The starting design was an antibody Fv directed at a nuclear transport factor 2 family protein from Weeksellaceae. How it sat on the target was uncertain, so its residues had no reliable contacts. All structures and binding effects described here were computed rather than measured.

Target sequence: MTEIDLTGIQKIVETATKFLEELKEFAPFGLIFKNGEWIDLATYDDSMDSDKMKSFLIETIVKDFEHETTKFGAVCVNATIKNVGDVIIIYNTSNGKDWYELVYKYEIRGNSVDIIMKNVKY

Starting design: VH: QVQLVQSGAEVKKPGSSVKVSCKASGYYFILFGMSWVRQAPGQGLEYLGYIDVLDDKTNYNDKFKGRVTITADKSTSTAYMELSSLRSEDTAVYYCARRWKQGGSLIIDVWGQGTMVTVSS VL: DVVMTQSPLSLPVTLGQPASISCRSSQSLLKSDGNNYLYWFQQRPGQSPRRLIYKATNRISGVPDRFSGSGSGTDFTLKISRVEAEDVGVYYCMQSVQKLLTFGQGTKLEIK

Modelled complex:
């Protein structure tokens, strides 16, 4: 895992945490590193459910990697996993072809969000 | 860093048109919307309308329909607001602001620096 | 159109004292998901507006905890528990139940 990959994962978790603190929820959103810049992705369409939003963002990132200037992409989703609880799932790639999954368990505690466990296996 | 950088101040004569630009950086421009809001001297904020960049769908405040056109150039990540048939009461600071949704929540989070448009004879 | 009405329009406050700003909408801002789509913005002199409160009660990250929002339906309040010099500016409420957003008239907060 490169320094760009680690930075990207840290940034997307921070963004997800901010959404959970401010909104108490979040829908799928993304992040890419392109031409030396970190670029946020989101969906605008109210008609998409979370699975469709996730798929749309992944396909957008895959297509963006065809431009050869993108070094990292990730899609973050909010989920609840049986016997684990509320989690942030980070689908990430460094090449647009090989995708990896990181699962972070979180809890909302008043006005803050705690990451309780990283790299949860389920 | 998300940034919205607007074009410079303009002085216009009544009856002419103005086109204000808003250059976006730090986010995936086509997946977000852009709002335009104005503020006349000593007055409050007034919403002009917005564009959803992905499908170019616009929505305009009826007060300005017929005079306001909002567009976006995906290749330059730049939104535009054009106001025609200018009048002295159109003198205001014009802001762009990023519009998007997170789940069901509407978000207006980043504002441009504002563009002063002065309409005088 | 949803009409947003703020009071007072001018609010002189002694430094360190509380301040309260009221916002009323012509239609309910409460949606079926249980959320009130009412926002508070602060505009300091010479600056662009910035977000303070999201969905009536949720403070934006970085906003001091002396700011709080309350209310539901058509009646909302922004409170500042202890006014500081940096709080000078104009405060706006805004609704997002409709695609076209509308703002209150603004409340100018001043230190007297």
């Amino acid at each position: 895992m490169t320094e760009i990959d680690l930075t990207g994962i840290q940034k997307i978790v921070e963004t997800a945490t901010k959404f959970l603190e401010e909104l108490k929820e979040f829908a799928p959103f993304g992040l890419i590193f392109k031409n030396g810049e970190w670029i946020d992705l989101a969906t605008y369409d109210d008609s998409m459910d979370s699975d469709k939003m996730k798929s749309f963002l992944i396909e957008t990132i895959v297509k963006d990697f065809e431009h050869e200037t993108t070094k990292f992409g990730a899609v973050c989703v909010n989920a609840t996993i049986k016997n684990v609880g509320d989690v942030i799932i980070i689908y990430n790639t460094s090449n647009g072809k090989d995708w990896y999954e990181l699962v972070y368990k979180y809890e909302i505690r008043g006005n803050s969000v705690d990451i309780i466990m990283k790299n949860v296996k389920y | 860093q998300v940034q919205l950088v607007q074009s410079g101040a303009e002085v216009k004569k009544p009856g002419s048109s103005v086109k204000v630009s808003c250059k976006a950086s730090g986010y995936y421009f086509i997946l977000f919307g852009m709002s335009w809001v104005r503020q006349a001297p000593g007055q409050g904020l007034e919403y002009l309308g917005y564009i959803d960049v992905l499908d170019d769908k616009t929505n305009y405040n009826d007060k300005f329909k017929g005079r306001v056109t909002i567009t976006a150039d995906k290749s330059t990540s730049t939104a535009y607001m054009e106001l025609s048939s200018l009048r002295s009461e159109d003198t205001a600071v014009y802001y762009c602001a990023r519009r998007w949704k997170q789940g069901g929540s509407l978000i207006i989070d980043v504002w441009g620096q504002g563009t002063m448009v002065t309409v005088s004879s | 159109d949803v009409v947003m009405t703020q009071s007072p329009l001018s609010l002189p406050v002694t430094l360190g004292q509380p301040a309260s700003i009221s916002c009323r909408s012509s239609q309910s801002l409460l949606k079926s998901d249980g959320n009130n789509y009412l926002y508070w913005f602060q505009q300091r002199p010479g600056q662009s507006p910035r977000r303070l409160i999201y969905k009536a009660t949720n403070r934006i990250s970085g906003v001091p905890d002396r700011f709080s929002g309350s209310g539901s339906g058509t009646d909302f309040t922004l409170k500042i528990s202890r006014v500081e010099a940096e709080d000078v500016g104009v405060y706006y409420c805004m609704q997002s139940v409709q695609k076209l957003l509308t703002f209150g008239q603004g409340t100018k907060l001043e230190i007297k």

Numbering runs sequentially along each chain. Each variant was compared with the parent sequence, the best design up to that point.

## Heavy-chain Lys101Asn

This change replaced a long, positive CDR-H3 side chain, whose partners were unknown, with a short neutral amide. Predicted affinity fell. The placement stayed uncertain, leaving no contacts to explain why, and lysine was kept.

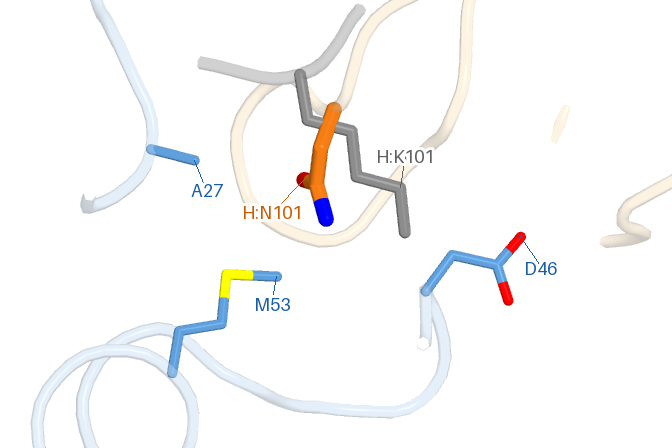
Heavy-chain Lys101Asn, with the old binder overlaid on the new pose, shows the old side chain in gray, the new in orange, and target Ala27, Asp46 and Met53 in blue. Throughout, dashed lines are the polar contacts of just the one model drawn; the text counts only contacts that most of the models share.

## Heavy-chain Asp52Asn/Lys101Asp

#### What you are asked to do:
Which lines of the data include the word "side"? Copy each one.

#### Answer:
This change replaced a long, positive CDR-H3 side chain, whose partners were unknown, with a short neutral amide. Predicted affinity fell. The placement stayed uncertain, leaving no contacts to explain why, and lysine was kept.
Heavy-chain Lys101Asn, with the old binder overlaid on the new pose, shows the old side chain in gray, the new in orange, and target Ala27, Asp46 and Met53 in blue. Throughout, dashed lines are the polar contacts of just the one model drawn; the text counts only contacts that most of the models share.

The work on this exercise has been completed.